• **Action item**: When the line with "Ser17Lys, in the" is reached, include it and stop; before that, copy each line of the listing exactly from the first.

• **Available records**:
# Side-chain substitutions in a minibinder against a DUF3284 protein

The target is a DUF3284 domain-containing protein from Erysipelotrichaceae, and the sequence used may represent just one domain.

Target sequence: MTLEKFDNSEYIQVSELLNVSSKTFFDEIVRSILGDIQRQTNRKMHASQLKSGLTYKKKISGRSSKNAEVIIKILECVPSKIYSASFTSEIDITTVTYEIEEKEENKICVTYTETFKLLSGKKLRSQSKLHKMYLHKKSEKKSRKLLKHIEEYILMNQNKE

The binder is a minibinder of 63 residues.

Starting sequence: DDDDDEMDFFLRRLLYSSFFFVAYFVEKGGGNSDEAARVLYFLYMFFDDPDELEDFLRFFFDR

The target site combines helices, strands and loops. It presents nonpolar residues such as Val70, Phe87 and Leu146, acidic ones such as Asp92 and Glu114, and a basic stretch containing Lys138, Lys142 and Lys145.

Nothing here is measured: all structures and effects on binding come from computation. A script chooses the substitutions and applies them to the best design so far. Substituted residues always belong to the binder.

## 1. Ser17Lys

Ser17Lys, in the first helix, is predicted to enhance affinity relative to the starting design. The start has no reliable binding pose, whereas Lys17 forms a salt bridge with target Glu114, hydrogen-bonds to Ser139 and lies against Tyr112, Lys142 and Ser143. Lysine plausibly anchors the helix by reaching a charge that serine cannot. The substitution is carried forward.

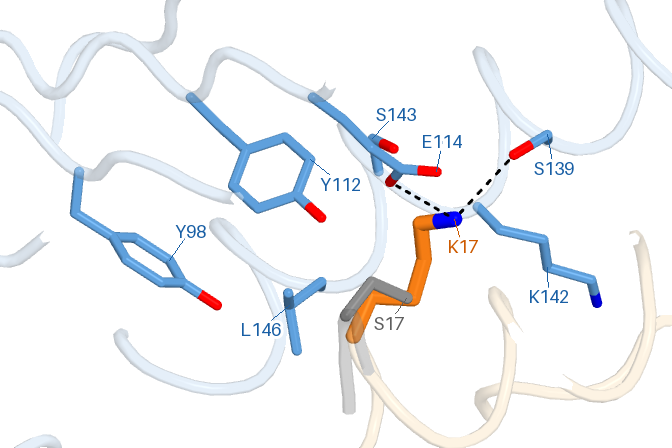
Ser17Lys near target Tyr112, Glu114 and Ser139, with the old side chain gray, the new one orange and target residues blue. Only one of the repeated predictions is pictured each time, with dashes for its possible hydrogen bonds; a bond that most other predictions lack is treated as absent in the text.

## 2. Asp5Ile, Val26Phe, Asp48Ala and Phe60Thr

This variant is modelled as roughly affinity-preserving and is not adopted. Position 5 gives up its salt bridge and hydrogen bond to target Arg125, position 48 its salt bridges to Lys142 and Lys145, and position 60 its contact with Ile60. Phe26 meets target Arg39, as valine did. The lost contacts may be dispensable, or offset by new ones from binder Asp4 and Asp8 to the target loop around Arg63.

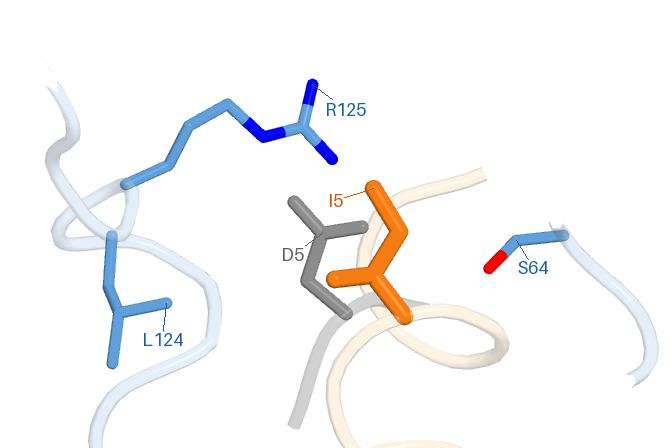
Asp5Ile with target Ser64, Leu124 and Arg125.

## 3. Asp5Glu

• **Exercise result**:
# Side-chain substitutions in a minibinder against a DUF3284 protein

The target is a DUF3284 domain-containing protein from Erysipelotrichaceae, and the sequence used may represent just one domain.

Target sequence: MTLEKFDNSEYIQVSELLNVSSKTFFDEIVRSILGDIQRQTNRKMHASQLKSGLTYKKKISGRSSKNAEVIIKILECVPSKIYSASFTSEIDITTVTYEIEEKEENKICVTYTETFKLLSGKKLRSQSKLHKMYLHKKSEKKSRKLLKHIEEYILMNQNKE

The binder is a minibinder of 63 residues.

Starting sequence: DDDDDEMDFFLRRLLYSSFFFVAYFVEKGGGNSDEAARVLYFLYMFFDDPDELEDFLRFFFDR

The target site combines helices, strands and loops. It presents nonpolar residues such as Val70, Phe87 and Leu146, acidic ones such as Asp92 and Glu114, and a basic stretch containing Lys138, Lys142 and Lys145.

Nothing here is measured: all structures and effects on binding come from computation. A script chooses the substitutions and applies them to the best design so far. Substituted residues always belong to the binder.

## 1. Ser17Lys

Ser17Lys, in the first helix, is predicted to enhance affinity relative to the starting design. The start has no reliable binding pose, whereas Lys17 forms a salt bridge with target Glu114, hydrogen-bonds to Ser139 and lies against Tyr112, Lys142 and Ser143. Lysine plausibly anchors the helix by reaching a charge that serine cannot. The substitution is carried forward.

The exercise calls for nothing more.